Composizione dell'assemblea
La nuova Assemblea nazionale legislativa è la nuova istituzione eletta, monocamerale, composta di 745 membri, divisi in tre gruppi elettorali non uguali, eletti secondo principio diverso. Sono infatti distribuiti negli 83 dipartimenti in base al territorio (247, 3 ciascuno più un rappresentante per Parigi), popolazione (249) e contributo diretto (249).
Sistema elettorale e censo
Per gli ultimi due gruppi, si procedeva dividendo totale della popolazione attiva e totale contributo del Regno in 249 parti, e ogni Dipartimento riceveva un numero di deputati proporzionale alle sue parti di popolazione e contributo.
Criteri di eleggibilità
L’elezione era indiretta, segnale evidente che si voleva avere una certa mediazione nell’espressione del voto, selezione del personale politico. Soprattutto, alle elezioni non partecipavano tutti i cittadini, ma solo quelli “attivi”, altro segno del carattere non certo popolare della rivoluzione. Si tratta di cittadini francesi, 25enni, residenti, contribuenti in almeno un valore uguale a tre giornate di lavoro. Quindi necessariamente qualcuno che si serve della manodopera altrui. Viene poi escluso chi è in stato di domesticità, cioè servitore salariato. Questo elettorato eleggeva degli “elettori” coloro che poi andranno a loro volta a scegliere i deputati. Per essere eletto elettore, si doveva essere in grado di contribuire con un valore pari a 200 giornate di lavoro. A eleggere i rappresentanti erano quindi persone molto benestanti, in un sistema elettorale basato in entrambi i gradi prevalentemente sul censo.
Domande da interrogazione
- Qual è la composizione dell'Assemblea nazionale legislativa dopo il 1791?

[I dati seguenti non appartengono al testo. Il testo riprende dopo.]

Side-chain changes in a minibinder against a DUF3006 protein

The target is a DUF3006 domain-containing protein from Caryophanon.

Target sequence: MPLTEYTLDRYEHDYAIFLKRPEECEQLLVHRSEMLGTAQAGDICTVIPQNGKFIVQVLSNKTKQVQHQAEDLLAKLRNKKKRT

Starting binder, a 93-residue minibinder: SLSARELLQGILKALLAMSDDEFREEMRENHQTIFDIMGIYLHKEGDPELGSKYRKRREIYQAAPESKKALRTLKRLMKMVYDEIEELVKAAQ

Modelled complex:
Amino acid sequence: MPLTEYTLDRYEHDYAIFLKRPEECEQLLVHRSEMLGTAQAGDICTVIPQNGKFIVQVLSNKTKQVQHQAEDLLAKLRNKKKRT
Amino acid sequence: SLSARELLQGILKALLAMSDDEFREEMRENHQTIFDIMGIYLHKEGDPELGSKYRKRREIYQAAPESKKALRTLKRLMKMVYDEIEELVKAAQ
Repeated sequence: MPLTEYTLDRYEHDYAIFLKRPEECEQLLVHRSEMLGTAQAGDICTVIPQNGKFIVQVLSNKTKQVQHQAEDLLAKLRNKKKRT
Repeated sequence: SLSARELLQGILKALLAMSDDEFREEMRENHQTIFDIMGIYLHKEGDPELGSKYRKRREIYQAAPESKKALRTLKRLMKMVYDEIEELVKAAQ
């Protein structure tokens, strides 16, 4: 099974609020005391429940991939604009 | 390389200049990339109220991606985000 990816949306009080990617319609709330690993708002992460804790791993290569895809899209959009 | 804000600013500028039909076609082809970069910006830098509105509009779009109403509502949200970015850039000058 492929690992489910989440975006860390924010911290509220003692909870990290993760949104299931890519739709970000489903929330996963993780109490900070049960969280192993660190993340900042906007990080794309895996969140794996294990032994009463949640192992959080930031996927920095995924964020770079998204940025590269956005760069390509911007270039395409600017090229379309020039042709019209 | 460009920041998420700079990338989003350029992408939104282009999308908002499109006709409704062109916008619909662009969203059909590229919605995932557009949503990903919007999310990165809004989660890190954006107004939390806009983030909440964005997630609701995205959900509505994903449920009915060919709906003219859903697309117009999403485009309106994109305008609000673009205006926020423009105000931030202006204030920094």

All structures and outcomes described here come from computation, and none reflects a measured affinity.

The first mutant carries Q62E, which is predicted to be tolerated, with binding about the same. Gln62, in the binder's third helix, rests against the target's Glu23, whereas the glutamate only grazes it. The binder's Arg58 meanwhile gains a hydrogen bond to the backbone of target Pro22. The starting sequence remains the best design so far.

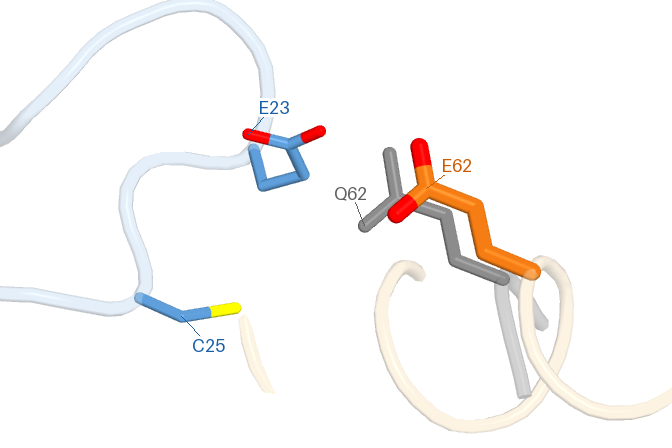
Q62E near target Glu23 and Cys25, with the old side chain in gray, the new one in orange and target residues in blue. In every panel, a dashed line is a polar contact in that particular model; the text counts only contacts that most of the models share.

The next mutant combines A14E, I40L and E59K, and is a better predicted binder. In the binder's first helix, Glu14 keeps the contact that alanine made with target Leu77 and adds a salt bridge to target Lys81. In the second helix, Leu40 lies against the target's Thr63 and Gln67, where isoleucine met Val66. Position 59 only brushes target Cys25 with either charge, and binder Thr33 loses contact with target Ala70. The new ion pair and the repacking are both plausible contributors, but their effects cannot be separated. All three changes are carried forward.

- Quali sono i criteri di eleggibilità per partecipare alle elezioni?
- Qual è la natura del sistema elettorale adottato dopo il 1791?
L'Assemblea nazionale legislativa è composta da 745 membri, suddivisi in tre gruppi elettorali, eletti in base a territorio, popolazione e contributo diretto, distribuiti nei 83 dipartimenti della Francia.
Solo i cittadini francesi "attivi", di almeno 25 anni, residenti e contribuenti con un valore pari a tre giornate di lavoro possono votare. Inoltre, chi è in stato di domesticità è escluso, e per diventare elettore è necessario contribuire con un valore di 200 giornate di lavoro.
Il sistema elettorale è indiretto e basato sul censo, limitando la partecipazione al voto a una ristretta élite benestante, evidenziando il carattere non popolare della rivoluzione.